Removal of aa 166-289 from HDAC4ΔC abolished its repressional activity and the proapoptotic function. These data further support the link between the repressional and the cell death activities of HDAC4. Curiously, the deletion HDAC4ΔC/Δ166-185, which should remove the previously reported MEF2 binding site (Wang and Yang, 2001
), was still able to repress MEF2C transcription. Repression of MEF2C by the HDAC4 fragments lacking this putative binding site has already been observed (Wang et al., 1999
). Two possible explanations can be evoked: 1) An additional MEF2C binding site could exist in HDAC4ΔC. 2) It could be possible that HDAC4ΔC/Δ166-185 is recruited, through different interactors, to MEF2 promoter independently from the binding to MEF2. Interestingly within the amino-terminal region of HDAC4 an oligomerization domain has been mapped (Wang and Yang, 2001
; Kirsh et al., 2002
). Therefore, HDAC4ΔC/Δ166-185 could interact with endogenous HDAC4 and be recruited in the complex containing MEF2C.
Diverse cellular decisions are controlled by the MEF2 family of transcription factors in different cell types (McKinsey et al., 2002
), including proapoptotic (Youn et al., 1999
) and prosurvival functions (Mao et al., 1999
). Protection from apoptosis has been observed in postmitotic neurons.
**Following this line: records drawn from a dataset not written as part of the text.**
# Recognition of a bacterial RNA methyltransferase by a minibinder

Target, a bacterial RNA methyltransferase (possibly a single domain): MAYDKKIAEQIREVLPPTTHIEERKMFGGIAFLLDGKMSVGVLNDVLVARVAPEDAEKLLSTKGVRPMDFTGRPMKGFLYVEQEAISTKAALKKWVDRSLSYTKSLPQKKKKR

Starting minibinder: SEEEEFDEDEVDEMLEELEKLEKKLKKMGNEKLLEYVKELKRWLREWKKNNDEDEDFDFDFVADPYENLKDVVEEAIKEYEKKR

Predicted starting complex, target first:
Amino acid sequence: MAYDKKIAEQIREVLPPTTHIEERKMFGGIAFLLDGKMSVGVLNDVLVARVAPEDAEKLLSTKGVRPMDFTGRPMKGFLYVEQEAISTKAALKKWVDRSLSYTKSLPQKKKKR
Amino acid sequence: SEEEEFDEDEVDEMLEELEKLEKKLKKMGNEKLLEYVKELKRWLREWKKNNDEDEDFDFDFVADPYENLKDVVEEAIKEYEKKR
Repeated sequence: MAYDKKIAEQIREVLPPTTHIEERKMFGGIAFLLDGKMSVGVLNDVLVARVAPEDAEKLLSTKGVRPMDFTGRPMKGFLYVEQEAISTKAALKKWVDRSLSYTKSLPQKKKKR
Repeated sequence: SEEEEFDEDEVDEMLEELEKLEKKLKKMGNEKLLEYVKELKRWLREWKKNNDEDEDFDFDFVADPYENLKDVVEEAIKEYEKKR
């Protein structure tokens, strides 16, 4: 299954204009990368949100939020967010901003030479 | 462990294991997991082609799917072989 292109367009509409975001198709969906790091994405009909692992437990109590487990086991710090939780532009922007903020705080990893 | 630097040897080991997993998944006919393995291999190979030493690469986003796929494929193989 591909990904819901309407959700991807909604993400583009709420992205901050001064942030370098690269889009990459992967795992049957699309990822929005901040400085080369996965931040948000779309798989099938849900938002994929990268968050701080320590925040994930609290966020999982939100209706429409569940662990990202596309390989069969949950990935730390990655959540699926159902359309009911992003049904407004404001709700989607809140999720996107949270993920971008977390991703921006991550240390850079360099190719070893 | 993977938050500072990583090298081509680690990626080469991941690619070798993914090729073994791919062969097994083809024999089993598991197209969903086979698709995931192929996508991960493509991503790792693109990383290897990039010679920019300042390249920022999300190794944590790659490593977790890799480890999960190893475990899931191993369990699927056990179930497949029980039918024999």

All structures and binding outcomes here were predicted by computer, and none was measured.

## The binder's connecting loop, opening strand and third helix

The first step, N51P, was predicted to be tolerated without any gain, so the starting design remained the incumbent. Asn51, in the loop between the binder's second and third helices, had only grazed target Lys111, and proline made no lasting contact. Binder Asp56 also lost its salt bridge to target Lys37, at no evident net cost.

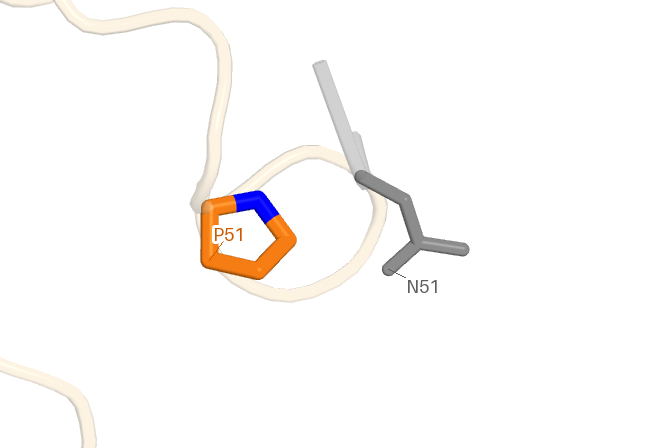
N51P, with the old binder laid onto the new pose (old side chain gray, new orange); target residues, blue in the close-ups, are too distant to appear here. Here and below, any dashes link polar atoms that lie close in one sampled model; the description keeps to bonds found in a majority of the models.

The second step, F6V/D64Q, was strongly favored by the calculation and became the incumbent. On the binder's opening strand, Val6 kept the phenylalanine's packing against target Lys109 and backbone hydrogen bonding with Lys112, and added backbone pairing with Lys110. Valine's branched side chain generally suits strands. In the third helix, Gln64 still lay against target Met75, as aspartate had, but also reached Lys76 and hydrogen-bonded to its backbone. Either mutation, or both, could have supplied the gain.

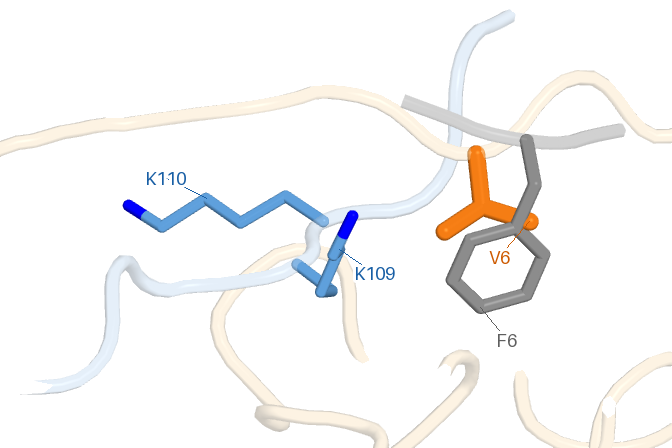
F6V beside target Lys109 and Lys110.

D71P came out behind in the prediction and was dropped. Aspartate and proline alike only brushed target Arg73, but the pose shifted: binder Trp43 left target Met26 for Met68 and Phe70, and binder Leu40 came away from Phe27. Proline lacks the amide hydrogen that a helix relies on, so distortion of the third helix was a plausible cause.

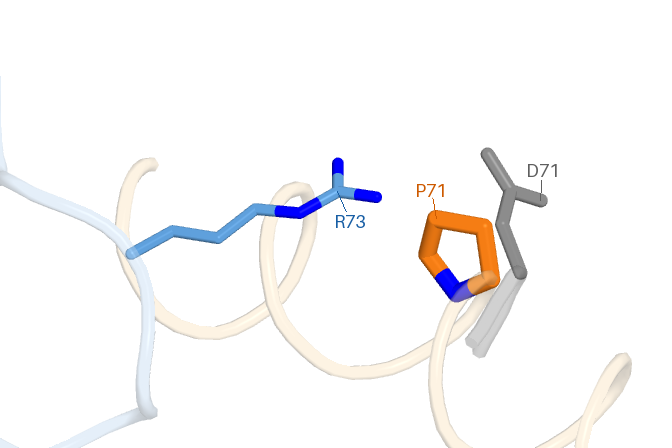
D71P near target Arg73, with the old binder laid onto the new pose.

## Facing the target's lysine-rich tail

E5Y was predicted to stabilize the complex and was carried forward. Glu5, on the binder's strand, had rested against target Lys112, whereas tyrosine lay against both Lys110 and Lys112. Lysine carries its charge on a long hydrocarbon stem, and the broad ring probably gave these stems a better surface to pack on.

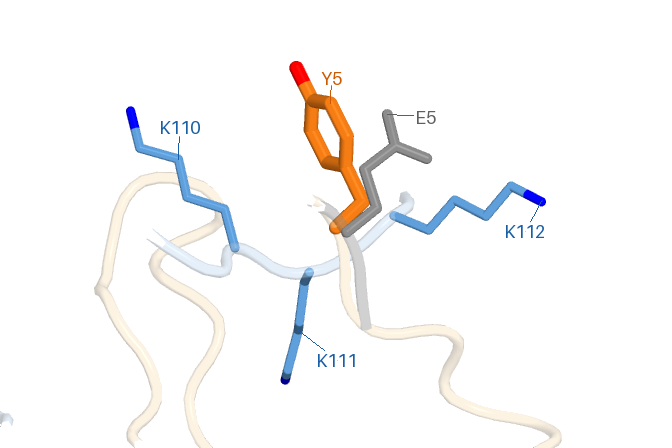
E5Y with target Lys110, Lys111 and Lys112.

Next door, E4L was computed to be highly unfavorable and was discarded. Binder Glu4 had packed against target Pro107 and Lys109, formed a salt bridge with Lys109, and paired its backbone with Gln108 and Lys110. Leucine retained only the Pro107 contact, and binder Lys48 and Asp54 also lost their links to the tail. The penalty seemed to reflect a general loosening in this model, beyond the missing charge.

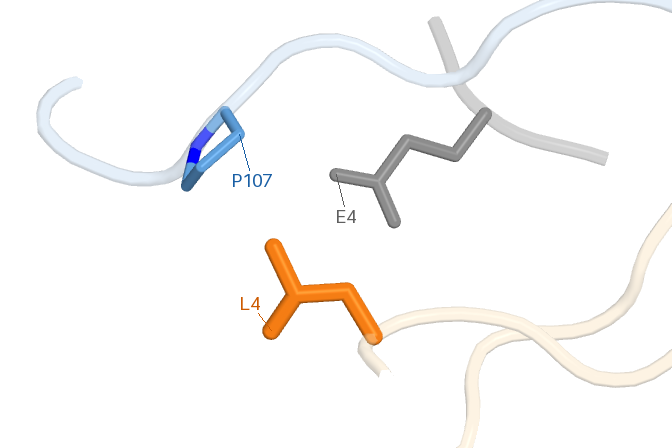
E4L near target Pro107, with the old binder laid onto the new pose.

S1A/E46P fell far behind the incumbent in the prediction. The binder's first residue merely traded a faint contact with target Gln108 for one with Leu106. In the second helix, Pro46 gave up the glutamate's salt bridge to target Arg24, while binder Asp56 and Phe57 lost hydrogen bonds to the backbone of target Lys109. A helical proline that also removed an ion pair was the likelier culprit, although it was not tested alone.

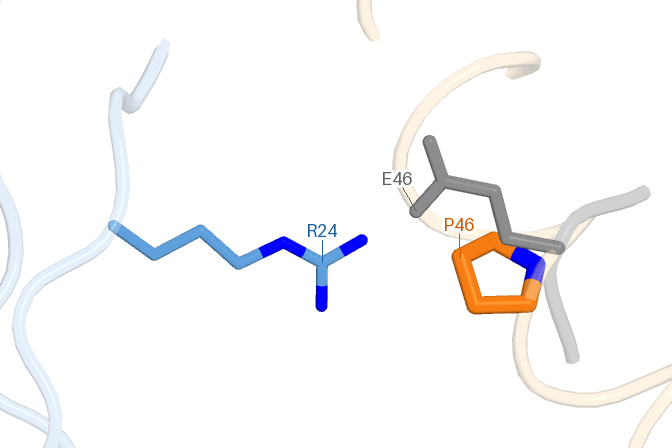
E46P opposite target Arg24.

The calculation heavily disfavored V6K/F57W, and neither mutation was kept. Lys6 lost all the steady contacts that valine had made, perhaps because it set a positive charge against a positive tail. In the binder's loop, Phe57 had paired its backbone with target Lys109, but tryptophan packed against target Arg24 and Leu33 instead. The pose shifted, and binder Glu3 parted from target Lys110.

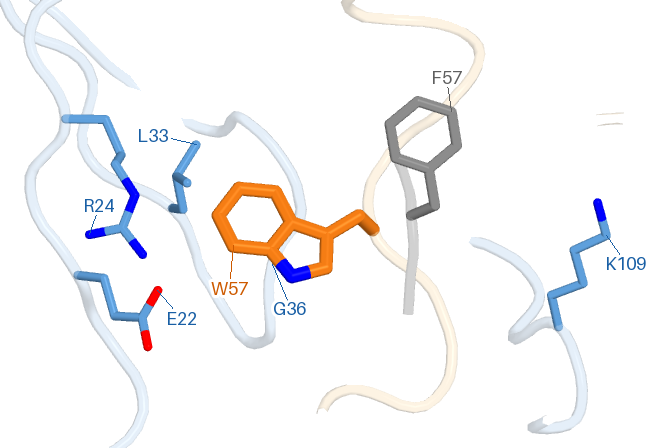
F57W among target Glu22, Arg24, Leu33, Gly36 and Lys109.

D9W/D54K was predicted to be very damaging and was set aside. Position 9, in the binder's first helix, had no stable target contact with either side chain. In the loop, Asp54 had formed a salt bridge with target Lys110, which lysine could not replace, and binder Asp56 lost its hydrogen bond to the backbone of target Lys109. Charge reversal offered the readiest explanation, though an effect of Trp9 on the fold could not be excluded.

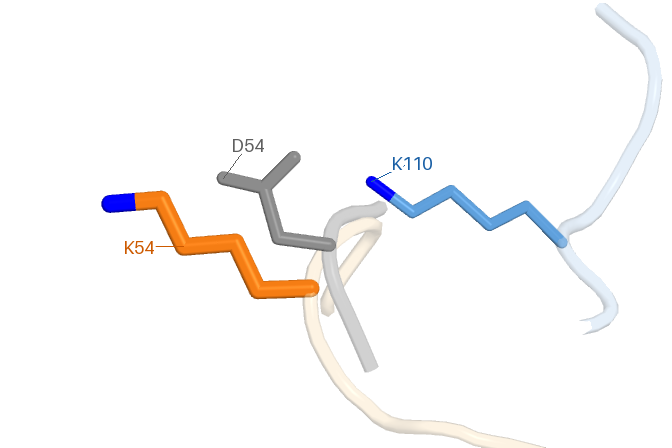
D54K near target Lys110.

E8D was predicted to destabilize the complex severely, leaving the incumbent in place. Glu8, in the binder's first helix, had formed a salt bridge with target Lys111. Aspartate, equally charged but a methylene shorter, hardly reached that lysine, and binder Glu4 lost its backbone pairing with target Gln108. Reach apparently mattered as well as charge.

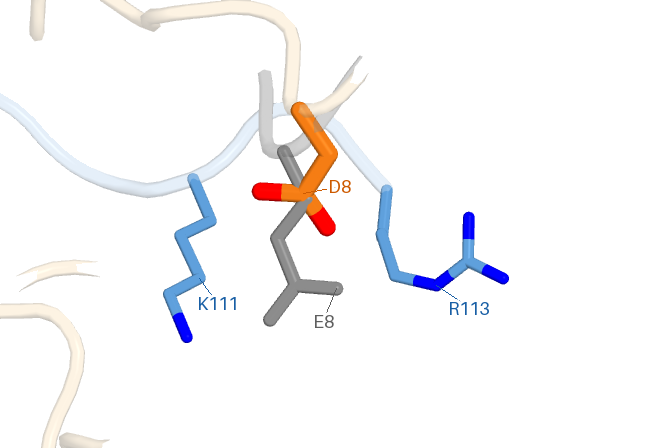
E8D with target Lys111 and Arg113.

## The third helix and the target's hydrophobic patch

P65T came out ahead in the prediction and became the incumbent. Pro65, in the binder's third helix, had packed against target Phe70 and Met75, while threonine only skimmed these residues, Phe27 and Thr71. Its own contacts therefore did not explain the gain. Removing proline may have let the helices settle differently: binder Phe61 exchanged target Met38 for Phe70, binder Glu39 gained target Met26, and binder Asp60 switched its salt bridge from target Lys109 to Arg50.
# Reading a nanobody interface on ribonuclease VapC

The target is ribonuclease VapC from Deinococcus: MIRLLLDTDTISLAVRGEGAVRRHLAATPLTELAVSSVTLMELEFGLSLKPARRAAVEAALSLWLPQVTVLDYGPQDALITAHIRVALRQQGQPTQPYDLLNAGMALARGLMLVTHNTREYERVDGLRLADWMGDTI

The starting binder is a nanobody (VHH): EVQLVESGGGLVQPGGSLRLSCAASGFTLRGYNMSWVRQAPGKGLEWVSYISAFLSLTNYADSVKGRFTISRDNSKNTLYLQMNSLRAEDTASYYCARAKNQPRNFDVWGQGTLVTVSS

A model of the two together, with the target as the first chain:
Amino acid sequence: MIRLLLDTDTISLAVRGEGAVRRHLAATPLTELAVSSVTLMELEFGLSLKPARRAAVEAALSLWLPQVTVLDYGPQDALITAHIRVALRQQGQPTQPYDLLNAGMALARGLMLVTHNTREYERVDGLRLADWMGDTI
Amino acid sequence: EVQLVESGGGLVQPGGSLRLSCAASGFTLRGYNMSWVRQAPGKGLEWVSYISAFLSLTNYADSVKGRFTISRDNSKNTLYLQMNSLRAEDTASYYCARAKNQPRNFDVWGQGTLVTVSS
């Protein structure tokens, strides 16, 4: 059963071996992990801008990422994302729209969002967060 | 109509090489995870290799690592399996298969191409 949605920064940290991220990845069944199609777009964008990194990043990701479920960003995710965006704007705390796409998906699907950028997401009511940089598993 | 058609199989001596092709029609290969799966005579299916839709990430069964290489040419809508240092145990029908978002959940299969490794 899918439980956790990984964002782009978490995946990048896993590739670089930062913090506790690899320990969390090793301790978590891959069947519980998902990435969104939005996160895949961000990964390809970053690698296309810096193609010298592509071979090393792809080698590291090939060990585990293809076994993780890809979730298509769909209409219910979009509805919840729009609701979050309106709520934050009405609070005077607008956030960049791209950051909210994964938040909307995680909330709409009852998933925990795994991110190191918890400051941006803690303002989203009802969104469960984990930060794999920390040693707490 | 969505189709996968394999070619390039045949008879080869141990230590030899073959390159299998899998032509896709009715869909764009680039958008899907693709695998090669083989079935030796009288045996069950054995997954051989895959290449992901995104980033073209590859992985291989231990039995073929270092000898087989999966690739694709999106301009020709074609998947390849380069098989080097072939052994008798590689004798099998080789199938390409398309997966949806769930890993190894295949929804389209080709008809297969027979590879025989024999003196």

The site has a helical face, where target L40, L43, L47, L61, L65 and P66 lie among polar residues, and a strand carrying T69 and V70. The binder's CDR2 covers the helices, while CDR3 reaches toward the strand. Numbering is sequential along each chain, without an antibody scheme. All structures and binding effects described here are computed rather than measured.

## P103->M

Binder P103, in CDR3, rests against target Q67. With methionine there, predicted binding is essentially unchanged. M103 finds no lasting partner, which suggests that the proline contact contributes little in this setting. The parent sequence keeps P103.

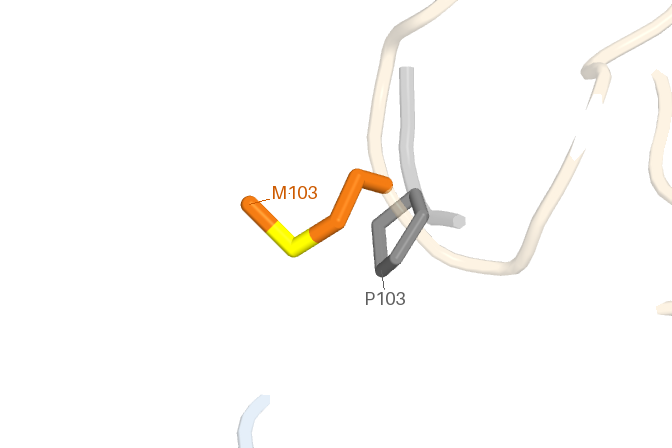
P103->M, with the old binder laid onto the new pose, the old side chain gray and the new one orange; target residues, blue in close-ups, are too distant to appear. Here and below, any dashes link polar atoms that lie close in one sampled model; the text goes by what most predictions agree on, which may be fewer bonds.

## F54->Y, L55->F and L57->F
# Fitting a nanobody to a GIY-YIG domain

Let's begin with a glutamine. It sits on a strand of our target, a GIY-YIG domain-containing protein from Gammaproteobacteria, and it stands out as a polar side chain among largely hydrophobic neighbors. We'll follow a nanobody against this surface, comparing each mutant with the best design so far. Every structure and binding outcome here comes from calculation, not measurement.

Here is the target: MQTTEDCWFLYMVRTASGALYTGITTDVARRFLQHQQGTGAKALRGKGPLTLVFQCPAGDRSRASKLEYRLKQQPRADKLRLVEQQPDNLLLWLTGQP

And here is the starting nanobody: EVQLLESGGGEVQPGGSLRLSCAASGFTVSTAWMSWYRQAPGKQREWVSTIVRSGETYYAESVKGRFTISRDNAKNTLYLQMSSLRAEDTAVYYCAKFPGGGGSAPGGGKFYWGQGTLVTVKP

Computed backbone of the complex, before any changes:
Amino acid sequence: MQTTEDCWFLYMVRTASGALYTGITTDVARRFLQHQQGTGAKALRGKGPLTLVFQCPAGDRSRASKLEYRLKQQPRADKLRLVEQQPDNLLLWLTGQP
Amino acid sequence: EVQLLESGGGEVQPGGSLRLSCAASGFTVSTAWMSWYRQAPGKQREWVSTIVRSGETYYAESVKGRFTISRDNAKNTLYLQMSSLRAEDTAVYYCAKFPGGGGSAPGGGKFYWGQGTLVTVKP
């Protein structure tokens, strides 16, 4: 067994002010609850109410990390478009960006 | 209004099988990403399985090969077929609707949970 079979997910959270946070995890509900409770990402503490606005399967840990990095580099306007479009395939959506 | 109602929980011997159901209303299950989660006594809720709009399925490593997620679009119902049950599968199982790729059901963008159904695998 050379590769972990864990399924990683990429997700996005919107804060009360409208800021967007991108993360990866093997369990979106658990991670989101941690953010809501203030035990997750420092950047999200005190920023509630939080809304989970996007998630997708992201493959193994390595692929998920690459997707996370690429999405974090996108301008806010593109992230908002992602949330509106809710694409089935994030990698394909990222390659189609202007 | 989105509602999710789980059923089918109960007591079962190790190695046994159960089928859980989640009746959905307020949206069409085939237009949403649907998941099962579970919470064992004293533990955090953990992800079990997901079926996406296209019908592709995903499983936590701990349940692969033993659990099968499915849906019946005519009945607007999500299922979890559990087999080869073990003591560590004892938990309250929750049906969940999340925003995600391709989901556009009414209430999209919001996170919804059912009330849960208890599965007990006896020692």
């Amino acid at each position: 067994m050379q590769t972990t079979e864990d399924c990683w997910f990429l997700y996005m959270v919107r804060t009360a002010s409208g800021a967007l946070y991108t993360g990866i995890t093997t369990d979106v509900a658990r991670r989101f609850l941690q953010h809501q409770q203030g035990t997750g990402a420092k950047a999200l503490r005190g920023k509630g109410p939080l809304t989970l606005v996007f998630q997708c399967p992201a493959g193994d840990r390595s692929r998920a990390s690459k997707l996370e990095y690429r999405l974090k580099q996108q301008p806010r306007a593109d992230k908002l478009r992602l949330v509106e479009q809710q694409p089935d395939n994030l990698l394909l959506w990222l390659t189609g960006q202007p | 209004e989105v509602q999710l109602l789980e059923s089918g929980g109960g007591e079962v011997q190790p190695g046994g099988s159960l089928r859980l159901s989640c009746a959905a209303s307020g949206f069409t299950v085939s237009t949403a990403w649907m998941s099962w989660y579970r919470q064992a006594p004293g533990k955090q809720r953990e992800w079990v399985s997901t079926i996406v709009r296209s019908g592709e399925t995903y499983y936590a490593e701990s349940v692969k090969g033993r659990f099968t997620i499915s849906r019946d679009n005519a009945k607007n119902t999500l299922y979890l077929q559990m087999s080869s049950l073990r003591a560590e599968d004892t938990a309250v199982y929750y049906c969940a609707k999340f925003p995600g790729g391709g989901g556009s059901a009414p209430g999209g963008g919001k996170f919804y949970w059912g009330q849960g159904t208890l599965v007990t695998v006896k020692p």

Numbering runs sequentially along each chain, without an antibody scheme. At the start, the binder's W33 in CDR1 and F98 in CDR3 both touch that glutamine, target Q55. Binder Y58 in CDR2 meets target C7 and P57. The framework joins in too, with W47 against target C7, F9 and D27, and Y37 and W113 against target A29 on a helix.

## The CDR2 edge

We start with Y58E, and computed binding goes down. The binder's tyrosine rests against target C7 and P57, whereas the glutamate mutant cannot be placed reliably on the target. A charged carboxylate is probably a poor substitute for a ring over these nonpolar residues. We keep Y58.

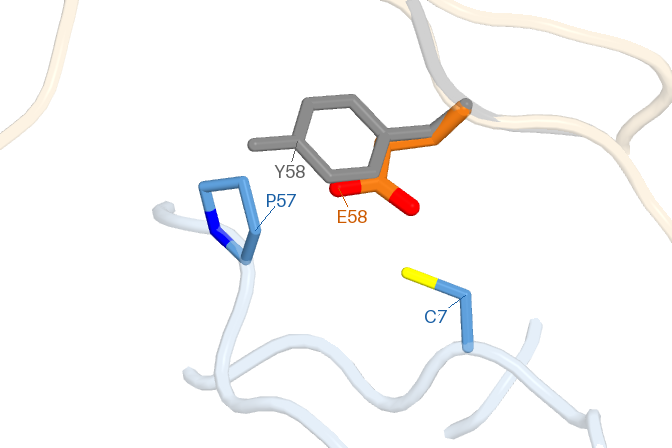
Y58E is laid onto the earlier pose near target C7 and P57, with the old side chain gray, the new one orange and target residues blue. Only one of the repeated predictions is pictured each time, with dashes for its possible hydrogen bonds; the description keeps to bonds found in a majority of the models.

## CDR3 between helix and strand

RNA interference on MEF2A, revealed a critical role of this factor in the neuronal activity-dependent survival of granule neurons (Gaudilliere et al., 2002
). Moreover, when the same cells were challenged to apoptosis by K+
withdrawal, MEF2A and MEF2D underwent a caspase-mediated processing (Li et al., 2001
). Caspase-dependent processing of MEF2 family members has also been investigated in mature cerebrocortical neurons in response to excitotoxic insults. In this cellular system, the caspase-dependent cleavage of MEF2 transcription factors generates fragments that act in a dominant-interfering manner to abrogate MEF2-dependent neuroprotection (Okamoto et al., 2002
). Similarly caspase-dependent cleavage of SRF, another prosurvival factor that is regulated by HDAC4, inhibits its transcriptional activity (Bertolotto et al., 2000
; Drewett et al., 2001
This evidence suggests that caspases act in coordinated manner to suppress the survival pathways regulated by SRF and MEF2 transcription factors both in “cis” by the direct cleavage of the transcription factors and in “trans” by regulating HDAC4 function. In this scenario, when a limited level of caspases is activated by mitochondria, HDAC4 cleavage could sustain the apoptotic signal by acting on mitochondria in a sort of amplificatory loop.
Interestingly ectopically expressed HDAC5 promotes apoptosis (Huang et al., 2002
), and in a transgenic mouse model the inducible expression of a signal resistant form of HDAC5 in cardiomyocytes resulted in sudden death of the mice. Cardiomyocytes death and dramatic changes in mitochondrial morphology were observed (Czubryt et al., 2003
). MEF2 and HDAC5 regulate in an opposite manner peroxisome proliferator-activated receptor γ coactivator 1α (PGC-1α) expression, a master regulator of mitochondria biogenesis (Puigserver et al., 1998
; Wu et al., 1999
). Because HDAC4ΔC controls cell survival through the mitochondrial pathway, it will be interesting to evaluate whether PCG-1α expression is modulated by HDAC4ΔC and whether PCG-1α can counteract apoptosis induced by this deletion.